*EXERCISE OBJECTIVE*. Find the line in the entries below that contains "All structures and". Repeat it exactly, and every line after it through the line that contains "Binder V57, in".

*TASK MATERIAL*.

- - - - -

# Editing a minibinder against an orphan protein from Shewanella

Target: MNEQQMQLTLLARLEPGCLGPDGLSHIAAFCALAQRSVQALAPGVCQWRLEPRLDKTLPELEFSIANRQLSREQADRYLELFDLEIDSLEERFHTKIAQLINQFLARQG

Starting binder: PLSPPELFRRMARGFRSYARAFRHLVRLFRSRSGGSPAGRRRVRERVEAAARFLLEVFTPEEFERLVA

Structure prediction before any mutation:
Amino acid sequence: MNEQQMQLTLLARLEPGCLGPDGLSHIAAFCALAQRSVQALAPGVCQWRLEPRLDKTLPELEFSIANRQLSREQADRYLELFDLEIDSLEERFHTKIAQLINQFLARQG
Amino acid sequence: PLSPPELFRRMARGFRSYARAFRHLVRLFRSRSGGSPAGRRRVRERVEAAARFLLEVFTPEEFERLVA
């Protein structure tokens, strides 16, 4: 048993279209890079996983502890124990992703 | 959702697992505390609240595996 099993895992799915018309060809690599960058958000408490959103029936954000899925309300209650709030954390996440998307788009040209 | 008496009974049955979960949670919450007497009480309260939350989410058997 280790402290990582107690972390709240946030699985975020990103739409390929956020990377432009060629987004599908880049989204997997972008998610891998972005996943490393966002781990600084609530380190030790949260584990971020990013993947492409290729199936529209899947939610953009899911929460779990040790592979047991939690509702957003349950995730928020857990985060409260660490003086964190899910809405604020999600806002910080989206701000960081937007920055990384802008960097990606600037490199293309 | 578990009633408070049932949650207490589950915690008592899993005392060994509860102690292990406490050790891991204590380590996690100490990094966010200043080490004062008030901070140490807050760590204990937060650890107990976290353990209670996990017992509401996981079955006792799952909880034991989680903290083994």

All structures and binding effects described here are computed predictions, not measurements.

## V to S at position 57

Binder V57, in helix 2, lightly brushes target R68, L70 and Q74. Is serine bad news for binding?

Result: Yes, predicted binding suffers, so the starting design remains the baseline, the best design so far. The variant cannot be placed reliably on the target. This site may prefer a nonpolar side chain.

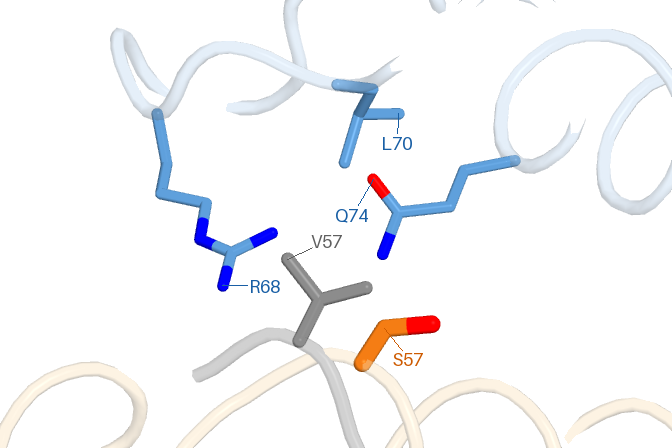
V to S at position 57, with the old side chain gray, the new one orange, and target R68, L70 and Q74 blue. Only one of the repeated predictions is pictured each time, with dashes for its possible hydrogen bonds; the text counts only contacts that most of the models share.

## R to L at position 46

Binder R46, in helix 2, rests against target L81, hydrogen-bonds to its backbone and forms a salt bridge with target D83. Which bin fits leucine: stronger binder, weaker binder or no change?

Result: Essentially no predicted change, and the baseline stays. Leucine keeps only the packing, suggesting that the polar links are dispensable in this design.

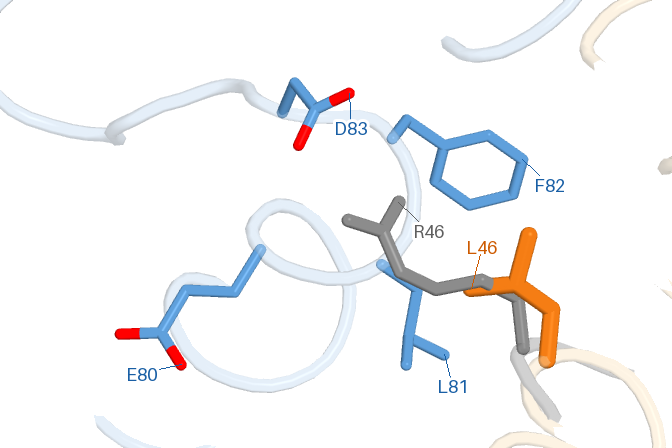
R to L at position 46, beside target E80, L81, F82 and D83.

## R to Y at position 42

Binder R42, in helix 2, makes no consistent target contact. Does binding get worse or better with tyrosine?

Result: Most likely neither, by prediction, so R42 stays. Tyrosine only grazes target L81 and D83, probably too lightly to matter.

- - - - -

*TASK SOLUTION*.
All structures and binding effects described here are computed predictions, not measurements.

## V to S at position 57

Binder V57, in helix 2, lightly brushes target R68, L70 and Q74. Is serine bad news for binding?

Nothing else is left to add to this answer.